#### Work request:
In the entries below, count every line that has the string "containing", and answer with that count alone.

#### Data section:
----

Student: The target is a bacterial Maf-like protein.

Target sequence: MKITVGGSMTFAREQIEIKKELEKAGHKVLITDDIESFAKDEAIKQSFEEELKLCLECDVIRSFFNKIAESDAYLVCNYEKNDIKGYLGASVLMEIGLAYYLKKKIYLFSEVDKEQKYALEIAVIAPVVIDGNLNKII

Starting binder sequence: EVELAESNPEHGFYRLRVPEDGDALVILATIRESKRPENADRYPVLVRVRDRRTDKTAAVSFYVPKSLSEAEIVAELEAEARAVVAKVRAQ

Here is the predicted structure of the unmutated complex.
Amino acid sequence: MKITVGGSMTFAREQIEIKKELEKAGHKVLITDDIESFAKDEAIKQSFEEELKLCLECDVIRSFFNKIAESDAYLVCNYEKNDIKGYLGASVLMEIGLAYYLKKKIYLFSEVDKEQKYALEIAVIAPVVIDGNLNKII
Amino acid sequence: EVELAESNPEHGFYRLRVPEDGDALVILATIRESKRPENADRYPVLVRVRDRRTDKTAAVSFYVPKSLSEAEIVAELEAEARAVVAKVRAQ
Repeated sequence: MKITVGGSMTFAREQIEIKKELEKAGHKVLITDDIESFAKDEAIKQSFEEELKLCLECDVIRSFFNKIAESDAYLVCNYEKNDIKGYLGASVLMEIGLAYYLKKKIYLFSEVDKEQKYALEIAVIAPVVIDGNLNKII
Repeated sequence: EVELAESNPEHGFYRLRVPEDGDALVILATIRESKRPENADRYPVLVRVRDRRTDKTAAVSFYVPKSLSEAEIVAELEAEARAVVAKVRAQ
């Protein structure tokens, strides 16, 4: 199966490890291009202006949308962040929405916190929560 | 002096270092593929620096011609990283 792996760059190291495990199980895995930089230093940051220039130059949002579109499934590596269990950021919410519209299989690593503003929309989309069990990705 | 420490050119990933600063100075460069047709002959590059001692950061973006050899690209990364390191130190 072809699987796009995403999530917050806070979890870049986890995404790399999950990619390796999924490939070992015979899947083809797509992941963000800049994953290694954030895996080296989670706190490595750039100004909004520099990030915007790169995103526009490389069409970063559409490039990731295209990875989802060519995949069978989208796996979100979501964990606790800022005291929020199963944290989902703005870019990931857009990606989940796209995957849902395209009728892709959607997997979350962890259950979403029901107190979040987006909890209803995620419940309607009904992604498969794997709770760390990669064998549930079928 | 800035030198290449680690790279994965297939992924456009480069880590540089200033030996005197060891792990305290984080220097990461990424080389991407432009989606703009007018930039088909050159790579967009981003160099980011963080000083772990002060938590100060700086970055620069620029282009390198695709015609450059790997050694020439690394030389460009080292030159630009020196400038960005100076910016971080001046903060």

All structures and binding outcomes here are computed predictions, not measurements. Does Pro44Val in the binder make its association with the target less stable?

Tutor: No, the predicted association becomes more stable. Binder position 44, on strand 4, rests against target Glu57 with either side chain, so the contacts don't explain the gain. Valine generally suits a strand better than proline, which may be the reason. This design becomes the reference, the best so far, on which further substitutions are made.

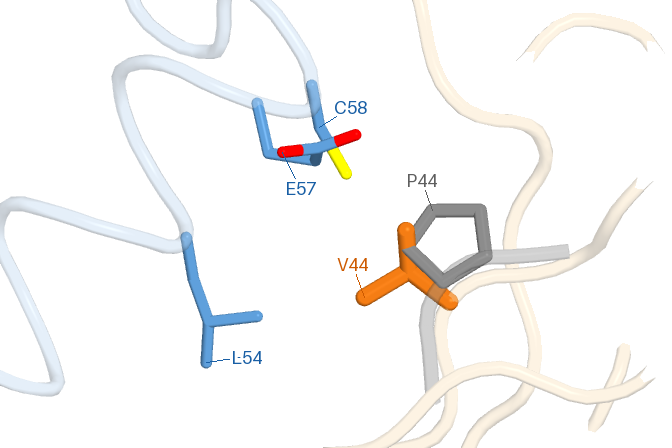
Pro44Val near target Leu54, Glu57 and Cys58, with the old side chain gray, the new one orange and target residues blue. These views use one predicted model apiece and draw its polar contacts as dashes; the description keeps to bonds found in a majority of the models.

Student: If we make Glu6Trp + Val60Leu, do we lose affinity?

----

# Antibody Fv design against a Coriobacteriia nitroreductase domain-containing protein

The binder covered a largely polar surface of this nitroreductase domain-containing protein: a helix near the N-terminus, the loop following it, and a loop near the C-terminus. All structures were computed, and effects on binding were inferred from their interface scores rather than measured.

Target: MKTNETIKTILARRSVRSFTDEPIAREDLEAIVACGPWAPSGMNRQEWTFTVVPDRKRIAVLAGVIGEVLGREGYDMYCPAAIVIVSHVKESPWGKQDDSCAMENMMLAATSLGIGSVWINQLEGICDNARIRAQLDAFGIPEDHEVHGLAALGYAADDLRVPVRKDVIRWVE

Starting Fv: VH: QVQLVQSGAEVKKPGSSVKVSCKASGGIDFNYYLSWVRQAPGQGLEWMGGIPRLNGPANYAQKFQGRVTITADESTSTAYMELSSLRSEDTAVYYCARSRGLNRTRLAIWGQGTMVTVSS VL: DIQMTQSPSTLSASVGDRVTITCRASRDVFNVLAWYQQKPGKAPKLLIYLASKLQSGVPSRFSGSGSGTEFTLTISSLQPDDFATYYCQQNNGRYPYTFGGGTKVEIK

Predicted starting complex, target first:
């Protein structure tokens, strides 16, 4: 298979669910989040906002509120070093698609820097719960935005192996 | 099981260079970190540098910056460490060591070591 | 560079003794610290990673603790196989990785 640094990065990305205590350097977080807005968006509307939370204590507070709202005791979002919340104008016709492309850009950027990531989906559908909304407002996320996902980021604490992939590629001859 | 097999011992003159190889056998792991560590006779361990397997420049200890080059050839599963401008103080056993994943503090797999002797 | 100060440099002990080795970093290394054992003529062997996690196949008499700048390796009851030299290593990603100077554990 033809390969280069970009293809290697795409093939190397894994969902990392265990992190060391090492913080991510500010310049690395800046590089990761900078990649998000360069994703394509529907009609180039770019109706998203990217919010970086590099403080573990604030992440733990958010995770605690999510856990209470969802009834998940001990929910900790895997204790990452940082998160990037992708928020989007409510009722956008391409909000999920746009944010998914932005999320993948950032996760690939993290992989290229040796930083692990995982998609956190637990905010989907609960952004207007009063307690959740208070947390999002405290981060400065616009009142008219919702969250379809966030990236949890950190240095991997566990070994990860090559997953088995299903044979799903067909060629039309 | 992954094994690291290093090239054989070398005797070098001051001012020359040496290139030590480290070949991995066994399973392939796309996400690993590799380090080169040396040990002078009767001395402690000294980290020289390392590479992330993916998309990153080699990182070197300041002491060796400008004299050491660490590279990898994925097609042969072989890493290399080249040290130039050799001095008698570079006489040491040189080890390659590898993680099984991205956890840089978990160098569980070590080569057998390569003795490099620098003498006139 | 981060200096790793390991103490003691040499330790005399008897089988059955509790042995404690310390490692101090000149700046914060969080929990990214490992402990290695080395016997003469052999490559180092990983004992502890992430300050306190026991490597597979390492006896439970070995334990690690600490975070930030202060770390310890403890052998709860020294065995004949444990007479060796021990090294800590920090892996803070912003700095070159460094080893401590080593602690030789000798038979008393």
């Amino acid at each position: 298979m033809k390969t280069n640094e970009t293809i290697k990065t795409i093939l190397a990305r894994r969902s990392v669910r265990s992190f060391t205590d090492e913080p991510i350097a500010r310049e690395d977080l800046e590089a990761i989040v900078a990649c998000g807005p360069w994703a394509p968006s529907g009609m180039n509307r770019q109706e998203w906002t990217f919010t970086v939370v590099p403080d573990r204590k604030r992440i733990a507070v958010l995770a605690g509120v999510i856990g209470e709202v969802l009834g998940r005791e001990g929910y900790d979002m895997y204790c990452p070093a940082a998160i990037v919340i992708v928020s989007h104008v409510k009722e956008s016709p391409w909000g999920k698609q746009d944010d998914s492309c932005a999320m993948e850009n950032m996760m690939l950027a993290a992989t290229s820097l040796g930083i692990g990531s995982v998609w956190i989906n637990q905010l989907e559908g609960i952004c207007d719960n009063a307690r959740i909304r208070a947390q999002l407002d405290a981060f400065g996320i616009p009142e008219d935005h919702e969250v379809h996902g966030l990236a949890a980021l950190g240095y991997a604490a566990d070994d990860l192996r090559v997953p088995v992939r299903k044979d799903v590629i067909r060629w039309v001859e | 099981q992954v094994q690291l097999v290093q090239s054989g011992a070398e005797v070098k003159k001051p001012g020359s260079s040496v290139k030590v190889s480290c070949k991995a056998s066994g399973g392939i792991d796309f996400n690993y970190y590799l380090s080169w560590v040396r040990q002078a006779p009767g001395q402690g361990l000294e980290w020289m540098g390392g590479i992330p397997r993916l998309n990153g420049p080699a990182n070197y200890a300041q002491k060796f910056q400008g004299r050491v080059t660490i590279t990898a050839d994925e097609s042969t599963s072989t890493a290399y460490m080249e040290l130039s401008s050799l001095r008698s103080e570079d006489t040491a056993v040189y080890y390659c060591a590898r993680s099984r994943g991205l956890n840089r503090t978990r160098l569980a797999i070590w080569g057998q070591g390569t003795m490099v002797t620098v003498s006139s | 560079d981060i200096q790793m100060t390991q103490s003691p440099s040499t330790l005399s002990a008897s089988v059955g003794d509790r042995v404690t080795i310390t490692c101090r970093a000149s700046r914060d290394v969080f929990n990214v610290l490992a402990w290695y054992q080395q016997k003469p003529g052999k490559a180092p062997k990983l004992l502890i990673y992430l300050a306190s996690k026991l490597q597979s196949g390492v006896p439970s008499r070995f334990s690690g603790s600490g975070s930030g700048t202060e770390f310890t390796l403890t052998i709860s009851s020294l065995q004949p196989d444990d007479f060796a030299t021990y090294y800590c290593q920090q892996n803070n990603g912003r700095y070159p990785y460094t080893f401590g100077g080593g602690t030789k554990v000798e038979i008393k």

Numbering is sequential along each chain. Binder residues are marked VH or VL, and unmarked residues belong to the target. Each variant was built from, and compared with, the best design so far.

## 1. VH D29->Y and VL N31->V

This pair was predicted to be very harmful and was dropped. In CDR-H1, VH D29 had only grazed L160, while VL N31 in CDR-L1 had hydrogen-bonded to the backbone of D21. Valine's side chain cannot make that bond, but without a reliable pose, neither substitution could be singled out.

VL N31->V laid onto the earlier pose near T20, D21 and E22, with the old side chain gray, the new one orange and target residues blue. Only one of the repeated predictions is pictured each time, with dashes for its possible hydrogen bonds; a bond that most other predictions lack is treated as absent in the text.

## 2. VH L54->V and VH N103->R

----

#### Exercise result:
2